Work order: Among the entries below, the lines from the one with "# A Helical" up to and including the one with "The p.Asp42Ser swap, with" are to be restated exactly, without pictures.

[Records drawn from a dataset]
>>>>
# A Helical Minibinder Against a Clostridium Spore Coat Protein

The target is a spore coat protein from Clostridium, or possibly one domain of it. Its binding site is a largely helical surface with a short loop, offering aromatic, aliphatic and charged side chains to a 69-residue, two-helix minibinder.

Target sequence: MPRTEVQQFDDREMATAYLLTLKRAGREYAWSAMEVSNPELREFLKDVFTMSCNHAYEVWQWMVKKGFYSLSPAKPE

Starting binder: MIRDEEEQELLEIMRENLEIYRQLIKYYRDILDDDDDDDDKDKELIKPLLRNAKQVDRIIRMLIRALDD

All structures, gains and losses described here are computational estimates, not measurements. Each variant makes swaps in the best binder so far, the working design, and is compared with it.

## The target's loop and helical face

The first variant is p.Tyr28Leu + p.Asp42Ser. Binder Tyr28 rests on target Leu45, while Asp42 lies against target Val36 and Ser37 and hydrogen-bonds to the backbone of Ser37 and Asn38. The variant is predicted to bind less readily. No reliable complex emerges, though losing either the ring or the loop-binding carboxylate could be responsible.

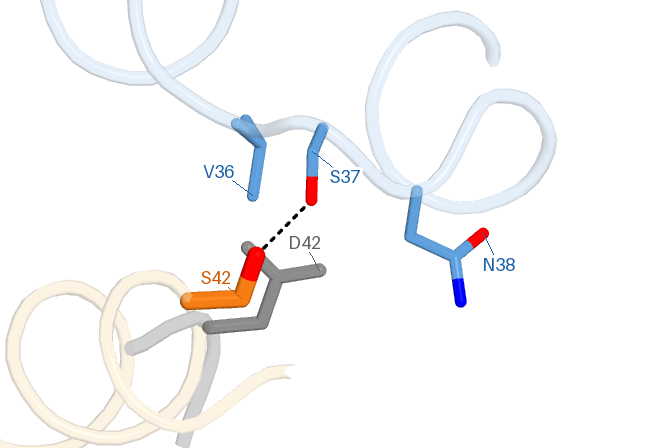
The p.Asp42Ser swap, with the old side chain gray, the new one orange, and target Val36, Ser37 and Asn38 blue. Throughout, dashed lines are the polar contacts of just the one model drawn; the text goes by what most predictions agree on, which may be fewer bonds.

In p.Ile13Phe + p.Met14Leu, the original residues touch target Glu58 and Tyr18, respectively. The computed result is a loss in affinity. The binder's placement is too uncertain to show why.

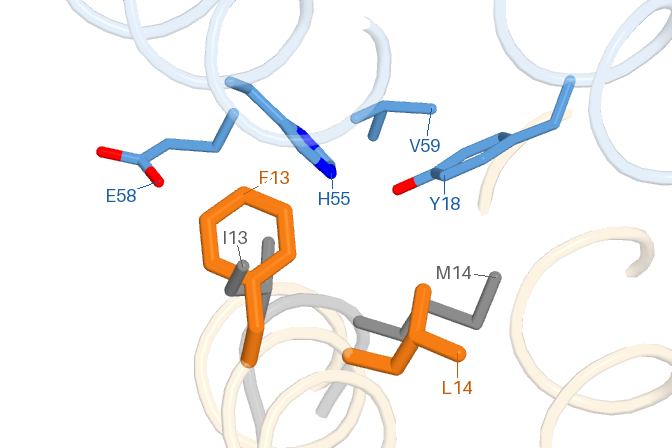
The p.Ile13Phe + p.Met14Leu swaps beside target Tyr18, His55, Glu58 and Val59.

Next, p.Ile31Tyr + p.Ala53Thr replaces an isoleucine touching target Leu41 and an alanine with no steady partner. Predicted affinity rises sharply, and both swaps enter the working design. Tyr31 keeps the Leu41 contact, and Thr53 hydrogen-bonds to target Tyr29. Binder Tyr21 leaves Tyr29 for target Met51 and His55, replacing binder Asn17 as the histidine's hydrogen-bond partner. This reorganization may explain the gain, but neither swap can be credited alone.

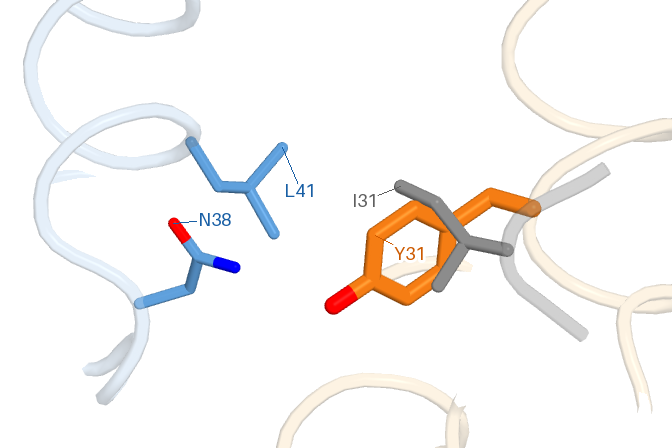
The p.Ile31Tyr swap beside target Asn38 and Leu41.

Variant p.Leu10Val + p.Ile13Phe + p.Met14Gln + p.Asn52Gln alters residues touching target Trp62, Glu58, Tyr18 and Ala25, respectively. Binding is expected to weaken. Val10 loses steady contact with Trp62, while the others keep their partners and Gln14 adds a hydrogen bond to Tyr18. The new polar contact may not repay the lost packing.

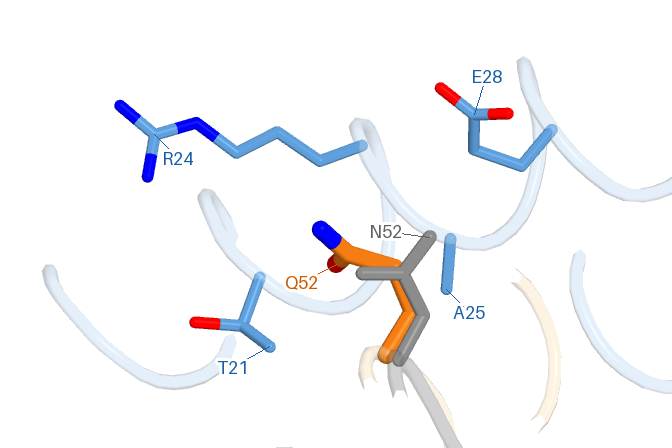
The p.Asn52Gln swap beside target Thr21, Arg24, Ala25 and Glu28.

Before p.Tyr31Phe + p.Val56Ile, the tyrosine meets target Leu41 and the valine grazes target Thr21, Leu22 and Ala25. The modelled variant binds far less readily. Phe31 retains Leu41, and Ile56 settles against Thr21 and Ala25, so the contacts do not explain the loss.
<<<<
>>>>
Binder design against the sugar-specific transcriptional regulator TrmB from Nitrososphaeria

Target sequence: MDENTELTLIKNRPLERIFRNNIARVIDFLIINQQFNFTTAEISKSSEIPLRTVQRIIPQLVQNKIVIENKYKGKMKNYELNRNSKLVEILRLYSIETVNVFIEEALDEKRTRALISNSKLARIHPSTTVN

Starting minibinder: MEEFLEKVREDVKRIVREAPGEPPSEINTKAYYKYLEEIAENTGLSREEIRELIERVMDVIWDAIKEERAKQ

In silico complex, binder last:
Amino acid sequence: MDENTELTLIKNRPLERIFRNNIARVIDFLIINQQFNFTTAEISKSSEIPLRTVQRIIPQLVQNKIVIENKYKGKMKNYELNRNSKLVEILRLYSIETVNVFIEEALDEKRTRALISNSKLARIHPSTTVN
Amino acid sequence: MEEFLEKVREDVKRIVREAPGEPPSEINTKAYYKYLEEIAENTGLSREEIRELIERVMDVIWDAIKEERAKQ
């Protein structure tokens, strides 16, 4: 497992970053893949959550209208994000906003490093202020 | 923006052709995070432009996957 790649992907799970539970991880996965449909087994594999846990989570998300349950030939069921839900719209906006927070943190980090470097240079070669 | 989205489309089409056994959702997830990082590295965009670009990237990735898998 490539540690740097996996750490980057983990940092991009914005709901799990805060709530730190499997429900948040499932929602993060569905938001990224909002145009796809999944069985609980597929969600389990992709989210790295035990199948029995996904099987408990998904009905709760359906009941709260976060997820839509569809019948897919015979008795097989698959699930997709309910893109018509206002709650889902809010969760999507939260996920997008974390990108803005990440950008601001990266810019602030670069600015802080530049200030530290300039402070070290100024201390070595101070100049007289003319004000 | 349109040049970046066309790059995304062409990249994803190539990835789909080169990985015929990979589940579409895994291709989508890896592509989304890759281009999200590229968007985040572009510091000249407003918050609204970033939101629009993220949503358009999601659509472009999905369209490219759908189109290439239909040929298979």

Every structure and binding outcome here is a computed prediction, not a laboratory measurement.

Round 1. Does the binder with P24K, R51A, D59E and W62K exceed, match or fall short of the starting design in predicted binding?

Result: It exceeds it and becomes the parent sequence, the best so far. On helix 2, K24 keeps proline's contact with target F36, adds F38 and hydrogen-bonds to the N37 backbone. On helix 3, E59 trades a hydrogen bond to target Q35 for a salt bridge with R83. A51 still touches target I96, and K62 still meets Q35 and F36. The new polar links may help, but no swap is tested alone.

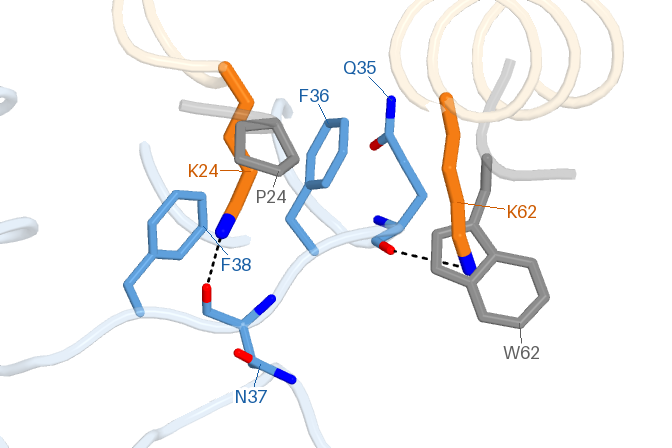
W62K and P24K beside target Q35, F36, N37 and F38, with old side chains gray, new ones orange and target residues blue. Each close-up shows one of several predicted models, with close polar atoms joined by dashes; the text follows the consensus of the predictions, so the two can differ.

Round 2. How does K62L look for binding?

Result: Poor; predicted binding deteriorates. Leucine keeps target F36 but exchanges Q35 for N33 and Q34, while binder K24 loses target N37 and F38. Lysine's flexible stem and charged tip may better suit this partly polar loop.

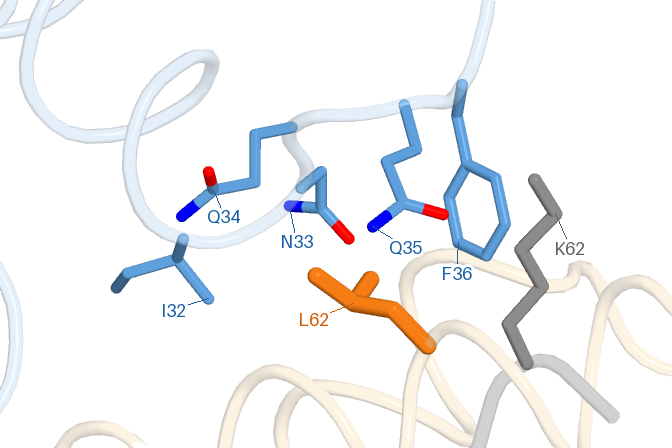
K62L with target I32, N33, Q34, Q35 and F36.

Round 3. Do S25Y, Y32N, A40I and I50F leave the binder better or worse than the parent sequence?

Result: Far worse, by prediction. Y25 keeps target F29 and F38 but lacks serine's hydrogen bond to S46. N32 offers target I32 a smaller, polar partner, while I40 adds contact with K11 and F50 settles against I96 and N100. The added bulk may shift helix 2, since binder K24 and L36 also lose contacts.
<<<<
>>>>
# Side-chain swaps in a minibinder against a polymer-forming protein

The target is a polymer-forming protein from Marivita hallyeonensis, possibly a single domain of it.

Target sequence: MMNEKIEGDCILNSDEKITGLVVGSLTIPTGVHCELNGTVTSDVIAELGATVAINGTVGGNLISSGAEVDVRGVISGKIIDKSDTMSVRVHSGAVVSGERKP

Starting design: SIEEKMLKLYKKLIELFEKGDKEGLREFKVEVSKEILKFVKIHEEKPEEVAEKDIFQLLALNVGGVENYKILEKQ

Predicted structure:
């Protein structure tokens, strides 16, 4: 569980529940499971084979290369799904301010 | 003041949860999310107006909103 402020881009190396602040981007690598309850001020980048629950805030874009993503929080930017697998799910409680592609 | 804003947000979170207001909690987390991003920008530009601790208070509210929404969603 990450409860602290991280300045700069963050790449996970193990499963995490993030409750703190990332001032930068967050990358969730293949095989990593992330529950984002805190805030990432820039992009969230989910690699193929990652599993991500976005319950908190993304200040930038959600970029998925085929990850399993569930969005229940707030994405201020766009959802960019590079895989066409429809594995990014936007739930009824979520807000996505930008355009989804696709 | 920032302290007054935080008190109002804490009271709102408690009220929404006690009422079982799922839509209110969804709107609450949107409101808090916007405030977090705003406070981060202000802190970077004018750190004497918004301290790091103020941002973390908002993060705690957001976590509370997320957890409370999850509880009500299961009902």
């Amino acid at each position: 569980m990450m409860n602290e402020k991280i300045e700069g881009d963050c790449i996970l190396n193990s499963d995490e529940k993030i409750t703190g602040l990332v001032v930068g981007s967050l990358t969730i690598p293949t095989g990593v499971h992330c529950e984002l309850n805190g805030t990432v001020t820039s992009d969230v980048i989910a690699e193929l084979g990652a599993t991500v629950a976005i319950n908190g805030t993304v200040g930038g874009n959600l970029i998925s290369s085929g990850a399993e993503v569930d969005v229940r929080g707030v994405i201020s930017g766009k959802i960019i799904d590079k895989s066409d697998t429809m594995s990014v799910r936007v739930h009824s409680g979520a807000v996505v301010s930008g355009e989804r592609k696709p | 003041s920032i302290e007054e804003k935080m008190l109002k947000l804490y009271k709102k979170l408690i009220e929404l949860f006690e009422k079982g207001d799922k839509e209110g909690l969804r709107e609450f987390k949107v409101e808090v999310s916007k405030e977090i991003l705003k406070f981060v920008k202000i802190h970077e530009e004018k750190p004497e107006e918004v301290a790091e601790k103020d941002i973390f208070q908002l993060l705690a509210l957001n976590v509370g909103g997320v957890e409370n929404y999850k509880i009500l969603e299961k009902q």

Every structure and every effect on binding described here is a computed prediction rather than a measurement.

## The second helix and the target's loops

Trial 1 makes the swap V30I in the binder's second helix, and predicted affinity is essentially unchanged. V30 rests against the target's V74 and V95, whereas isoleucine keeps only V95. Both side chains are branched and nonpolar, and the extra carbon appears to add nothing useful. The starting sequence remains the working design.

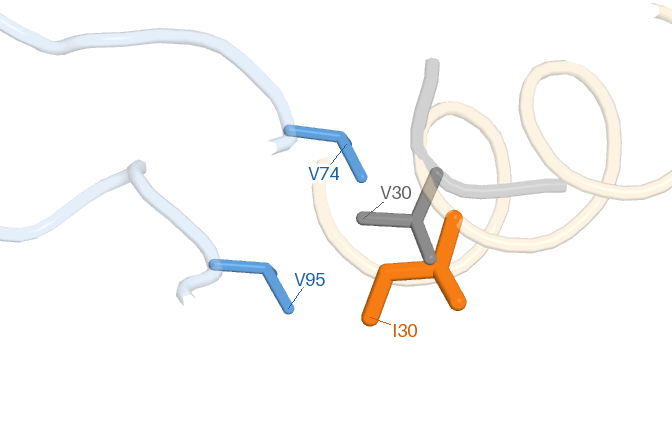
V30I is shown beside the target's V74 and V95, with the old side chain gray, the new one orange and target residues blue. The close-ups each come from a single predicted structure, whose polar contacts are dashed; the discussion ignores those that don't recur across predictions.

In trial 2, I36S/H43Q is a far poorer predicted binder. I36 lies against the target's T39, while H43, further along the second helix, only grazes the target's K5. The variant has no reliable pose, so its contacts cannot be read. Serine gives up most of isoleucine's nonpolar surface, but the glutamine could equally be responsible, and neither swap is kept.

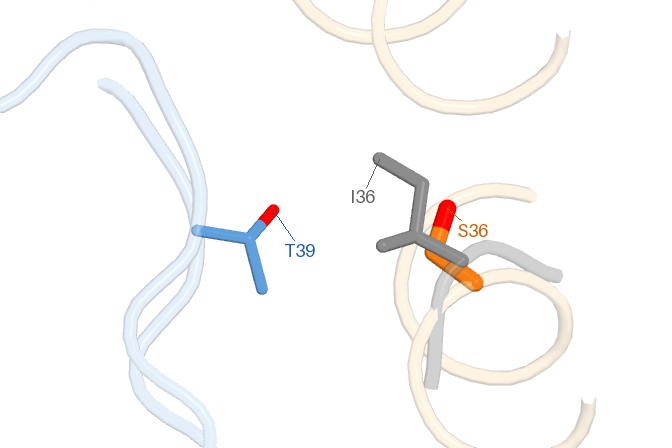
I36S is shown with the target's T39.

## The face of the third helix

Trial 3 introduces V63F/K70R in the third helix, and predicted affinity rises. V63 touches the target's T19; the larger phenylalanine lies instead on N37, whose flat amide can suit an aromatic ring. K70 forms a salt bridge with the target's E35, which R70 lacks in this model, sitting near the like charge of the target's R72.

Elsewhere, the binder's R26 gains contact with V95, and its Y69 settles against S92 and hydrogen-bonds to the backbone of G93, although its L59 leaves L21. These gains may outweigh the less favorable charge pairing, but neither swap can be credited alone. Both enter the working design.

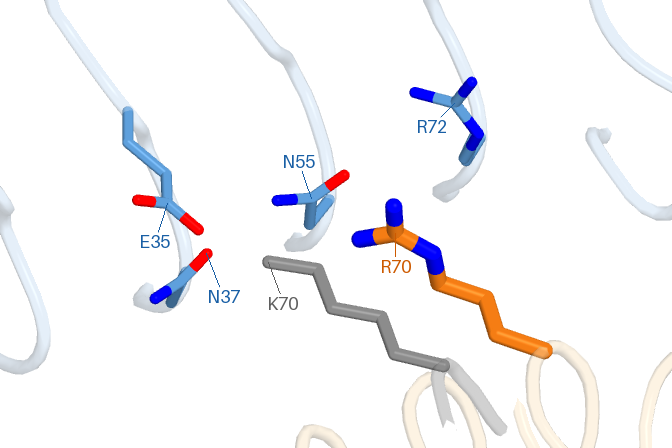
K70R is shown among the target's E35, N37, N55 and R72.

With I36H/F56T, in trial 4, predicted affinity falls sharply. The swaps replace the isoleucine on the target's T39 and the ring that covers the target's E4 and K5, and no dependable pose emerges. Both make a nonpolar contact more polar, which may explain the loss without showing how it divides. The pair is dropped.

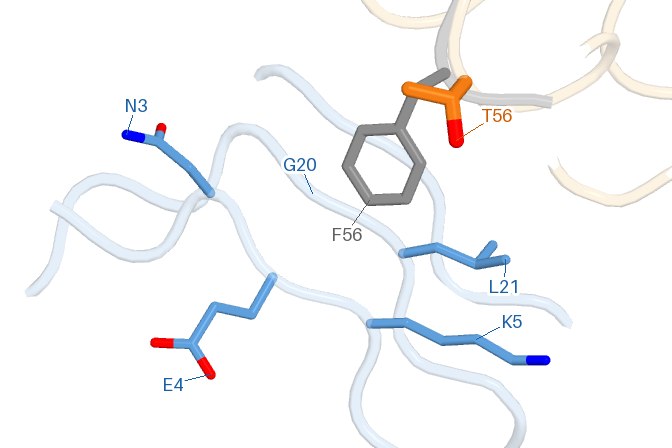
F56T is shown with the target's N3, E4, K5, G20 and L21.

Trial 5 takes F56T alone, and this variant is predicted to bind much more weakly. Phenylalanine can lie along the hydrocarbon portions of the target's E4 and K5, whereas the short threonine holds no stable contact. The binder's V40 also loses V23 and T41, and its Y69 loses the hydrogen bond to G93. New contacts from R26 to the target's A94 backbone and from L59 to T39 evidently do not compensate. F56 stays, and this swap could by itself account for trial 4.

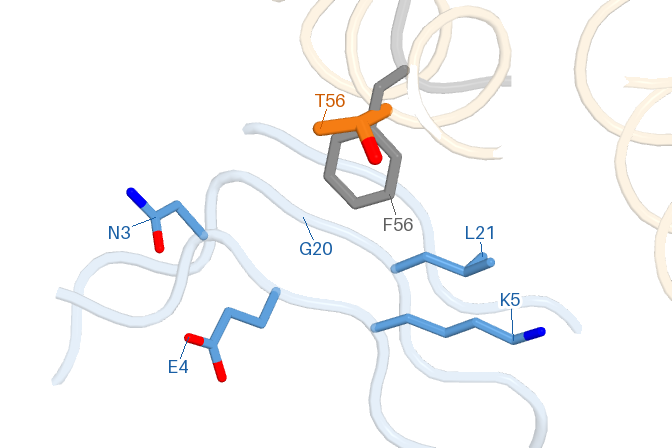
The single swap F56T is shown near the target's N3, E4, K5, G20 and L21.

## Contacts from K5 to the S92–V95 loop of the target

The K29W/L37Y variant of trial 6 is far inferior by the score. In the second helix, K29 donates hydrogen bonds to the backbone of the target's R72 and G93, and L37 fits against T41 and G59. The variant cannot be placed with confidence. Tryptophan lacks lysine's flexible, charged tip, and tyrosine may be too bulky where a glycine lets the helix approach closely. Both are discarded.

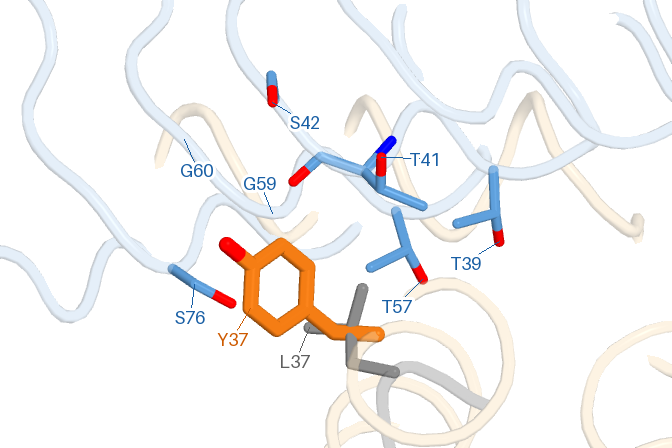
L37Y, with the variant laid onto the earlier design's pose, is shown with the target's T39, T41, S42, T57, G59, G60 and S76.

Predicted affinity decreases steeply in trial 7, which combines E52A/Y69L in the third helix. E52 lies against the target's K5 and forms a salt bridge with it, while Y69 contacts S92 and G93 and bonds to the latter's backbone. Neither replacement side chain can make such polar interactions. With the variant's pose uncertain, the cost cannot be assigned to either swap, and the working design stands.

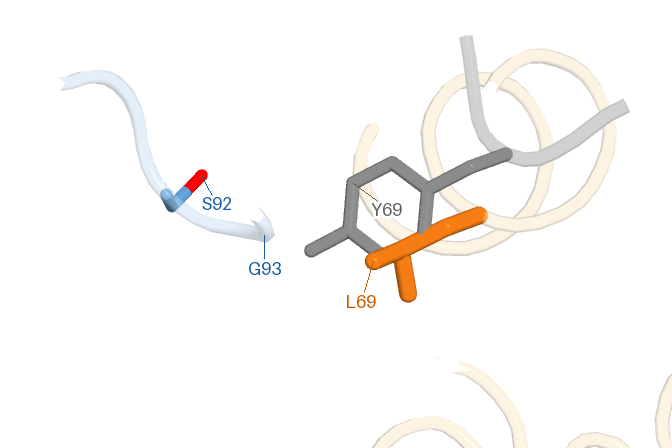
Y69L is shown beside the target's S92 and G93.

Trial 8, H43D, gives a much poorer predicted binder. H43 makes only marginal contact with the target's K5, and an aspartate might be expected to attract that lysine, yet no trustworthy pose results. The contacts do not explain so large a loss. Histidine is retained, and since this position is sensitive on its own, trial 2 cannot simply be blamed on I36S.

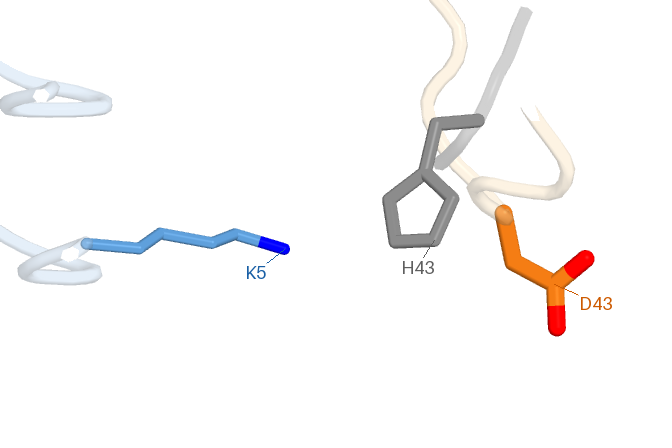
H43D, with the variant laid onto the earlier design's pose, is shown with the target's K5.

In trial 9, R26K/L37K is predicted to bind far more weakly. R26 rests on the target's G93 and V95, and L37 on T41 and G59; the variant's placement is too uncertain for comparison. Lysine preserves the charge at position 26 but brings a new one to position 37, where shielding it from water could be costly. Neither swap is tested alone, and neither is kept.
<<<<
Solution to this problem:
# A Helical Minibinder Against a Clostridium Spore Coat Protein

The target is a spore coat protein from Clostridium, or possibly one domain of it. Its binding site is a largely helical surface with a short loop, offering aromatic, aliphatic and charged side chains to a 69-residue, two-helix minibinder.

Target sequence: MPRTEVQQFDDREMATAYLLTLKRAGREYAWSAMEVSNPELREFLKDVFTMSCNHAYEVWQWMVKKGFYSLSPAKPE

Starting binder: MIRDEEEQELLEIMRENLEIYRQLIKYYRDILDDDDDDDDKDKELIKPLLRNAKQVDRIIRMLIRALDD

All structures, gains and losses described here are computational estimates, not measurements. Each variant makes swaps in the best binder so far, the working design, and is compared with it.

## The target's loop and helical face

The first variant is p.Tyr28Leu + p.Asp42Ser. Binder Tyr28 rests on target Leu45, while Asp42 lies against target Val36 and Ser37 and hydrogen-bonds to the backbone of Ser37 and Asn38. The variant is predicted to bind less readily. No reliable complex emerges, though losing either the ring or the loop-binding carboxylate could be responsible.

The p.Asp42Ser swap, with the old side chain gray, the new one orange, and target Val36, Ser37 and Asn38 blue. Throughout, dashed lines are the polar contacts of just the one model drawn; the text goes by what most predictions agree on, which may be fewer bonds.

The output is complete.